_TASK DIRECTIONS_
Filtering the records below, copy only those lines that include the word "domain".

_DATA PROVIDED_
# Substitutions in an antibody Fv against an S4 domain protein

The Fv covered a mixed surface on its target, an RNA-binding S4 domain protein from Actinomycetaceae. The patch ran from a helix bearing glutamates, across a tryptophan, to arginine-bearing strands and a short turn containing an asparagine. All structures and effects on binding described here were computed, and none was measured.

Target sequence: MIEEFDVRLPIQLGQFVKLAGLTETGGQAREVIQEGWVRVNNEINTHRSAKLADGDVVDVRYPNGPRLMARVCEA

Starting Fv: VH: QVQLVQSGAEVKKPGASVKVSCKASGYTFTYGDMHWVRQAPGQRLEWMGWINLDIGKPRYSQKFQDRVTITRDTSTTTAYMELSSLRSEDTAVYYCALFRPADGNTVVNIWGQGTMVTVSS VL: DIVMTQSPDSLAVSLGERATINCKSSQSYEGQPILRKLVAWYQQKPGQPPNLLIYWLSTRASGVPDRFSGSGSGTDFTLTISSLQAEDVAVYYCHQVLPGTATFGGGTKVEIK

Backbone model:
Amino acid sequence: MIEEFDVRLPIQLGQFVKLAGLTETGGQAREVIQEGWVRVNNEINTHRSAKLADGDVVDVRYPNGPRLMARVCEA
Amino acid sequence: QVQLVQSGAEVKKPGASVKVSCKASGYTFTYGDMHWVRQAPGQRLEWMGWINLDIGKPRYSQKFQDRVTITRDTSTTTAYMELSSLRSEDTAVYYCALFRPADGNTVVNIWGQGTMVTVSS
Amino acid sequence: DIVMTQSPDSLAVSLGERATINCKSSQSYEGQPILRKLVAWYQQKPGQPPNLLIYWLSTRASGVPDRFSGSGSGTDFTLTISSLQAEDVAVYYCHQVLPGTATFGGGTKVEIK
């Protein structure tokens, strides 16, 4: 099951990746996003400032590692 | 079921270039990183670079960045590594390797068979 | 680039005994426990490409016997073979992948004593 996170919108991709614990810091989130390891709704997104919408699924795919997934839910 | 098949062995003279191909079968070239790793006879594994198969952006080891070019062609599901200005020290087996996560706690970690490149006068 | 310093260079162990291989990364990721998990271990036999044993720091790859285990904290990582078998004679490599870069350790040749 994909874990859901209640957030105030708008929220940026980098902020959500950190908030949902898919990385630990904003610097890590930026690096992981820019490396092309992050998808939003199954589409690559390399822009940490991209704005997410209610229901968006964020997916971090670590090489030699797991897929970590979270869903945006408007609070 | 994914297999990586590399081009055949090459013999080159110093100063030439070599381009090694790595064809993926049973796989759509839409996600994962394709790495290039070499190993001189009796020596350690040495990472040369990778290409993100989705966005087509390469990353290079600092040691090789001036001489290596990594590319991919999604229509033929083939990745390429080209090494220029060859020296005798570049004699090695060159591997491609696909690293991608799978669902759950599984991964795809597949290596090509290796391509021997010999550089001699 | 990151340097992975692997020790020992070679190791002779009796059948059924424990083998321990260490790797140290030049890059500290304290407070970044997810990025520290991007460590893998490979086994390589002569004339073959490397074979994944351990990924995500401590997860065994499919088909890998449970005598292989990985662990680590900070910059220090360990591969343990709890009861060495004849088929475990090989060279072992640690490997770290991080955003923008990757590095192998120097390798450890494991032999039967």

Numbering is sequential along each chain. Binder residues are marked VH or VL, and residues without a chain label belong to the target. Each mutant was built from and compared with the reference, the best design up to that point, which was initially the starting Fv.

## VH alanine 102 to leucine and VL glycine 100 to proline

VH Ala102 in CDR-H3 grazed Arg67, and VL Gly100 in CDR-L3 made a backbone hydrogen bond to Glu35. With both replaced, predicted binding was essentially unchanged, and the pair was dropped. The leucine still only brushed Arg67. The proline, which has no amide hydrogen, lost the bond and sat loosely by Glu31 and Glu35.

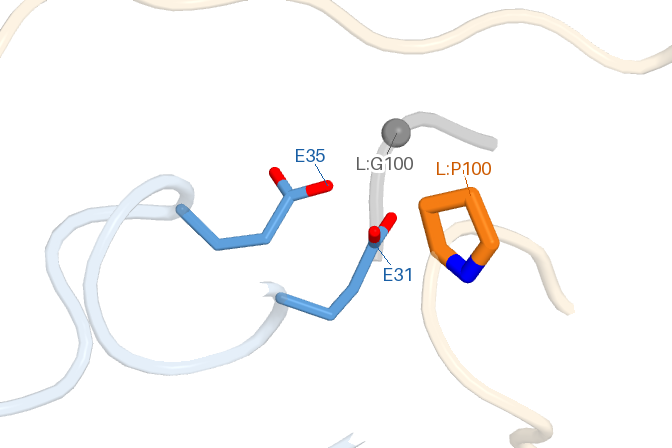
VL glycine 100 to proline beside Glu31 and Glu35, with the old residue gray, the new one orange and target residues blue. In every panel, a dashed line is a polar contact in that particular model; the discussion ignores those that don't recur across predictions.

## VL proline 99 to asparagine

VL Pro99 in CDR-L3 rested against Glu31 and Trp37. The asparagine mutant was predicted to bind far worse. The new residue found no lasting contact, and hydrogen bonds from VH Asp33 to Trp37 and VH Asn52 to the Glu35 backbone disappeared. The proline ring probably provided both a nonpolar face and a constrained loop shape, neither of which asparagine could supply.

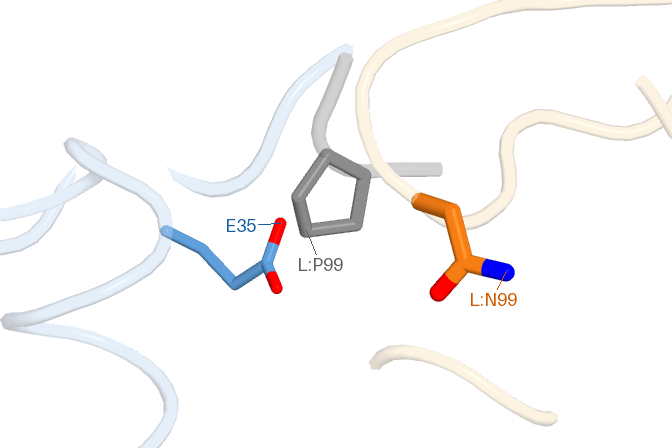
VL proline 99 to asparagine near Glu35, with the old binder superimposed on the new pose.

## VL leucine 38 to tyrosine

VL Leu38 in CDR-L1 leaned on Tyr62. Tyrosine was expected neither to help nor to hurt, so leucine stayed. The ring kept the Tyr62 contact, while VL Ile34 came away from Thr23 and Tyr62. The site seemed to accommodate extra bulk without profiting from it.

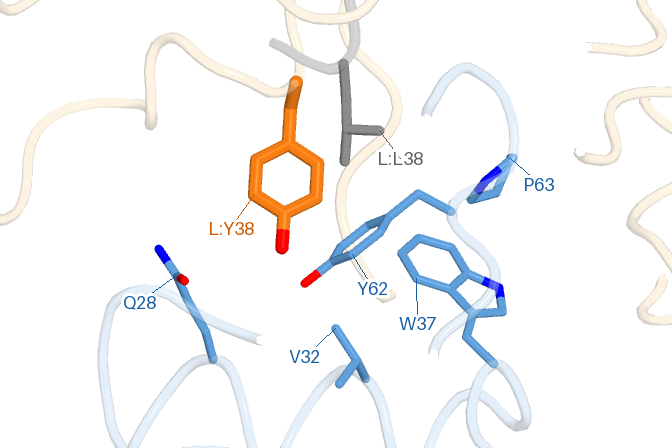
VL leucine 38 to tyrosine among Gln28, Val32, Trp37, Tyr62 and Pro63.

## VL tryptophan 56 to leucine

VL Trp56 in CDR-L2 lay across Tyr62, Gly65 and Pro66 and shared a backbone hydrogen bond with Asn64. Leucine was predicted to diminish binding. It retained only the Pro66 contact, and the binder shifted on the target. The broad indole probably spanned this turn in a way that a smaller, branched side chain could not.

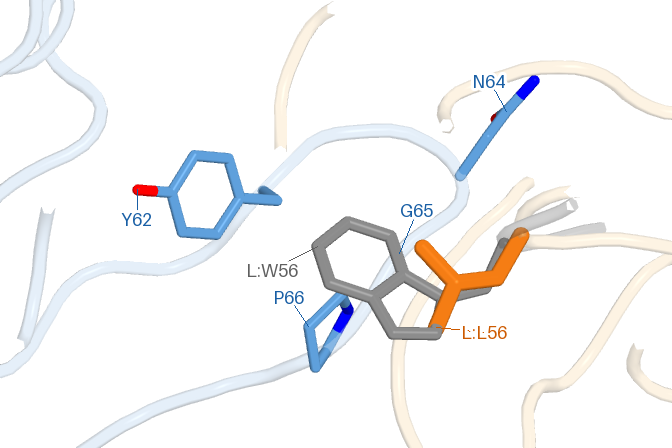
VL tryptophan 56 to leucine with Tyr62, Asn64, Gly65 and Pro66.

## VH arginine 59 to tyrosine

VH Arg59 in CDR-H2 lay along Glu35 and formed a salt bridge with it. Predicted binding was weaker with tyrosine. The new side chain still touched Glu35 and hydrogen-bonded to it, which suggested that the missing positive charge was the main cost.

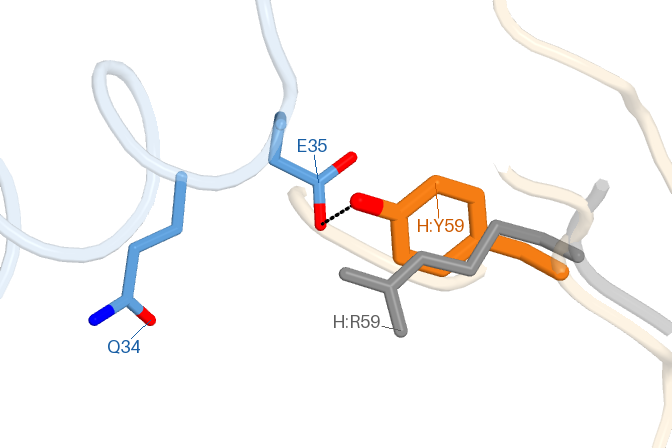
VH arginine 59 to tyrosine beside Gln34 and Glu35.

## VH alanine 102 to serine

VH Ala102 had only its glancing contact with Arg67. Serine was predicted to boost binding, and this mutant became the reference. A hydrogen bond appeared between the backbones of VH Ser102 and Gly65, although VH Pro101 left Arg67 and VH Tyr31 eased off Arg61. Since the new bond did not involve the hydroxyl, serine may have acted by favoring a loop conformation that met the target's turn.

_SOLUTION TO THIS TASK_
# Substitutions in an antibody Fv against an S4 domain protein
The Fv covered a mixed surface on its target, an RNA-binding S4 domain protein from Actinomycetaceae. The patch ran from a helix bearing glutamates, across a tryptophan, to arginine-bearing strands and a short turn containing an asparagine. All structures and effects on binding described here were computed, and none was measured.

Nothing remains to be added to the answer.